--- Exercise objective ---
Find the lines below that include the word "worse" and report how many there are, with no other text.
*** Opening of Material to process ***
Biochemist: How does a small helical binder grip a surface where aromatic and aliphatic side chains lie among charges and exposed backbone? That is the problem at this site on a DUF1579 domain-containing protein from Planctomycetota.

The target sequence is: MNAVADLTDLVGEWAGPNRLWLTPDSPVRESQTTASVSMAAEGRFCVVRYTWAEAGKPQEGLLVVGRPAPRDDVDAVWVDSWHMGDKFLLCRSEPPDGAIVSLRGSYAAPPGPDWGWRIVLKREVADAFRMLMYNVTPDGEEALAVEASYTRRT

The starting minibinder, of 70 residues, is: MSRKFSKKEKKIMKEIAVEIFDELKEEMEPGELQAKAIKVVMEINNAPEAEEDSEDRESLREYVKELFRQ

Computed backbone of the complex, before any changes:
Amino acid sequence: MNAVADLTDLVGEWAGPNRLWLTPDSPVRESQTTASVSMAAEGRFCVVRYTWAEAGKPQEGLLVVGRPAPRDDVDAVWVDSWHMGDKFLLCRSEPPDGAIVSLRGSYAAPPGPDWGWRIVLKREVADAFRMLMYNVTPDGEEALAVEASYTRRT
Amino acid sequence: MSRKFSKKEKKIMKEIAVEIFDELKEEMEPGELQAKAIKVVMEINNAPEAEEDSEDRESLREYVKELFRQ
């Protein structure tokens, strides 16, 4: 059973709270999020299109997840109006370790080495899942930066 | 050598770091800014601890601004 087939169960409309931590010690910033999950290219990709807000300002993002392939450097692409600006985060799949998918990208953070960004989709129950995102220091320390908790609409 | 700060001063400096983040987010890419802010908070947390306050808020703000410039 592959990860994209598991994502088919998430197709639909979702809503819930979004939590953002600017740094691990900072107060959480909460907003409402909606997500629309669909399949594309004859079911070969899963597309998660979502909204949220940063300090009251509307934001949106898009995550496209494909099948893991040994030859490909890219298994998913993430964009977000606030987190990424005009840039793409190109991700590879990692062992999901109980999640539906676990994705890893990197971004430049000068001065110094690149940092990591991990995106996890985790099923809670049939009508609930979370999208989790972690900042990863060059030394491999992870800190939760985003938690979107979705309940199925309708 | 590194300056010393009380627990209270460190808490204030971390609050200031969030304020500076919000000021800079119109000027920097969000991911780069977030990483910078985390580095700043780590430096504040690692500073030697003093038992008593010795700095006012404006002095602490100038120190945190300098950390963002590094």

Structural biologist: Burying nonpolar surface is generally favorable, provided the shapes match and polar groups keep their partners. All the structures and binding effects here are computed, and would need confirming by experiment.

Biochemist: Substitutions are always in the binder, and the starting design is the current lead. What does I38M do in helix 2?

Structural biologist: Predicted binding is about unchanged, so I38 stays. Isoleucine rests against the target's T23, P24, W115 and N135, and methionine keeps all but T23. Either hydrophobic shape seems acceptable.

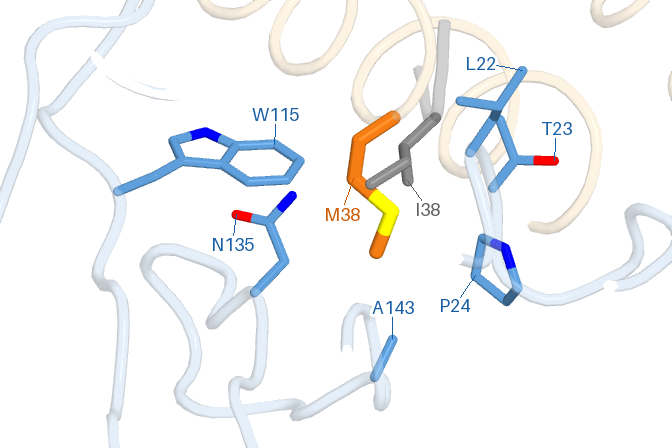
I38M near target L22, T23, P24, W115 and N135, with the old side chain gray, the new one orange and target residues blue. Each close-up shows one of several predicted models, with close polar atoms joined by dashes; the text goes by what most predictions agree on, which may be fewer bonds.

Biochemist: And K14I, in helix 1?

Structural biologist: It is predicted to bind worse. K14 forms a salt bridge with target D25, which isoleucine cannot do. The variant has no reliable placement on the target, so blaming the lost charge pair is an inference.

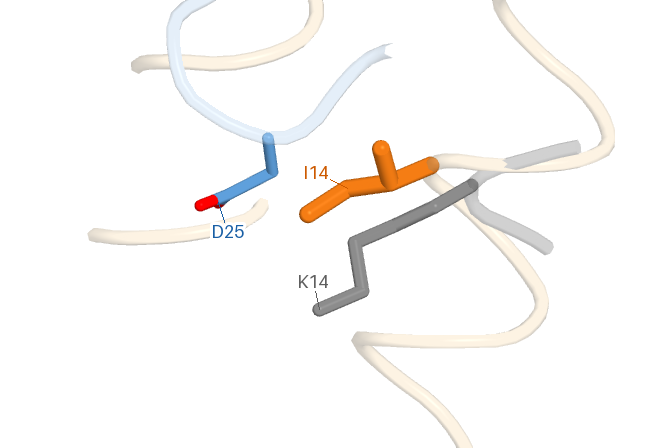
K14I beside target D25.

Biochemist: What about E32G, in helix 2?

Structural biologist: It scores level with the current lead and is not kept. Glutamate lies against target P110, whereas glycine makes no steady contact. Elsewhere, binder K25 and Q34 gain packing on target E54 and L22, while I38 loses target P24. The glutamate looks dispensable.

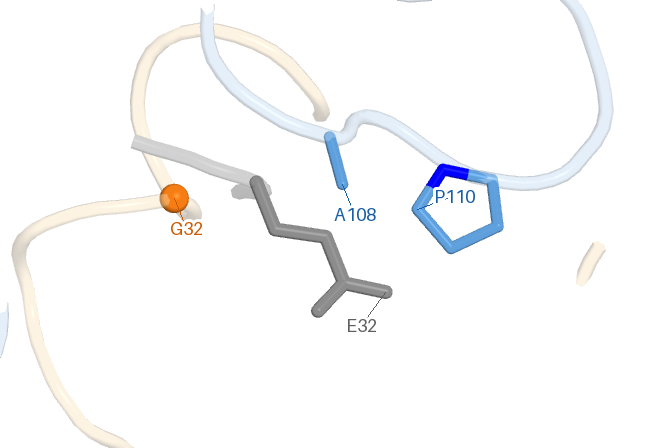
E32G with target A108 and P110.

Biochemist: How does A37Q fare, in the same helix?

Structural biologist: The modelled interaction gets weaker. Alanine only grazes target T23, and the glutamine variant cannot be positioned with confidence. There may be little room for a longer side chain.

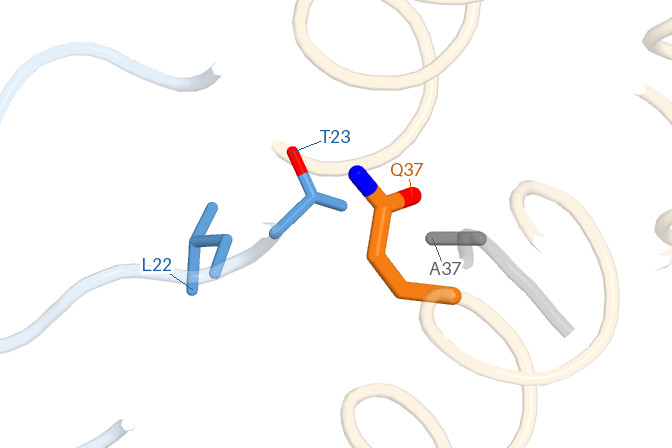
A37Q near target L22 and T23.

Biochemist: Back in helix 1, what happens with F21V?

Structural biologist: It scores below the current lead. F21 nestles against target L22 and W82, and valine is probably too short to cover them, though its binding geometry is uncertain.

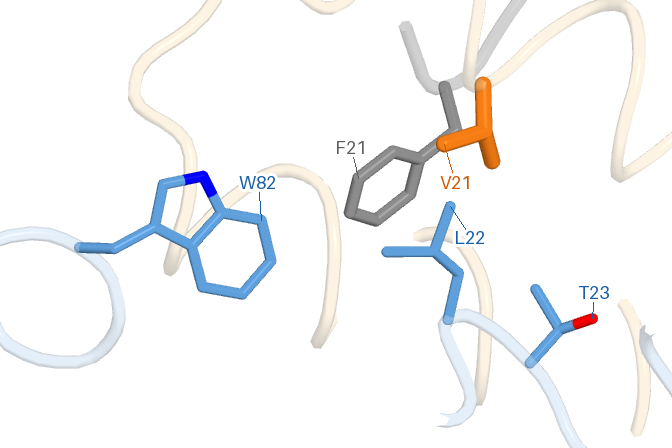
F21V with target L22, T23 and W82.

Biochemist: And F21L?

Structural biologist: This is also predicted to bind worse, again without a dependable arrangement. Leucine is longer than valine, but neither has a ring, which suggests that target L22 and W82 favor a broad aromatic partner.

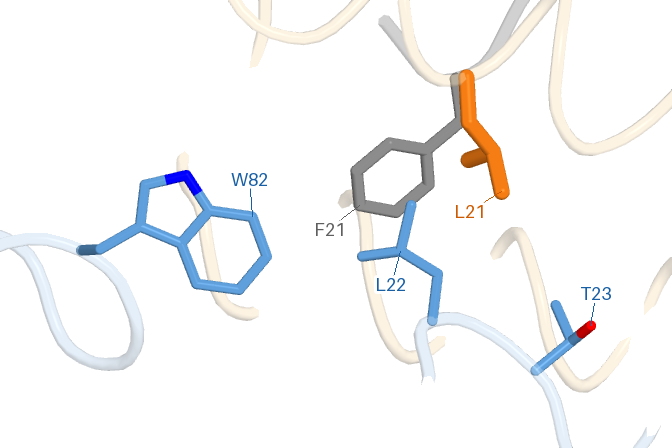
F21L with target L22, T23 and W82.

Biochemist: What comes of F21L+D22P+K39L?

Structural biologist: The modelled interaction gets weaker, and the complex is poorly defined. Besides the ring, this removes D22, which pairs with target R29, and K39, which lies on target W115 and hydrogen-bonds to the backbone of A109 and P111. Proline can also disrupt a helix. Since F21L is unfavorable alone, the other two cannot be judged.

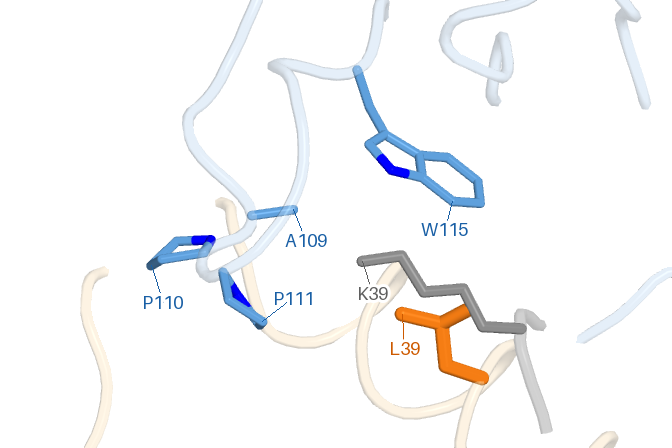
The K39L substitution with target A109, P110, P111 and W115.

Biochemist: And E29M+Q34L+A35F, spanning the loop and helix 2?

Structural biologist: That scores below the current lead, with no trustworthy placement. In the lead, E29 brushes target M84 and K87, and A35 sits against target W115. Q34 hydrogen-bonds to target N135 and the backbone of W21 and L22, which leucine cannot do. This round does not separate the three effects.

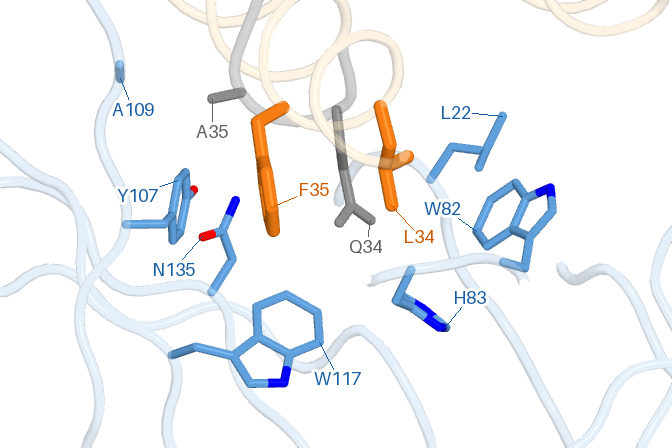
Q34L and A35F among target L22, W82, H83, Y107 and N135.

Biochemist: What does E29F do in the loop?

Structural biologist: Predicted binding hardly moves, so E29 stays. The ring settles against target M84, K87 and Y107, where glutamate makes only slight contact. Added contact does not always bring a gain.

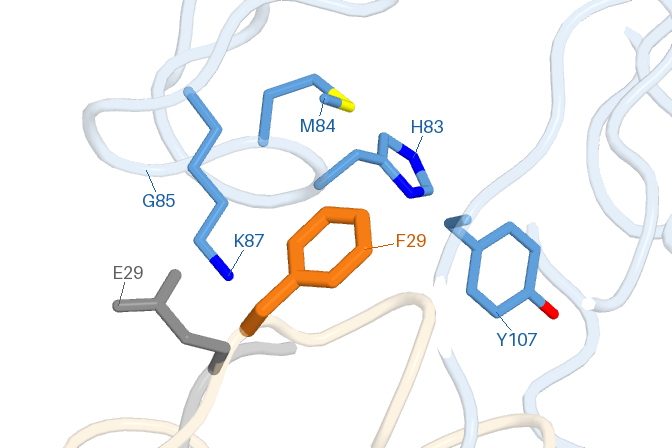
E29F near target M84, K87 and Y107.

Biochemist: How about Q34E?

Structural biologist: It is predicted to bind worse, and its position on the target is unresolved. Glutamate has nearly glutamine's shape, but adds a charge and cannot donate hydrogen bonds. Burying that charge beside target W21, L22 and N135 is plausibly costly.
*** Close of Material to process ***
--- Result ---
3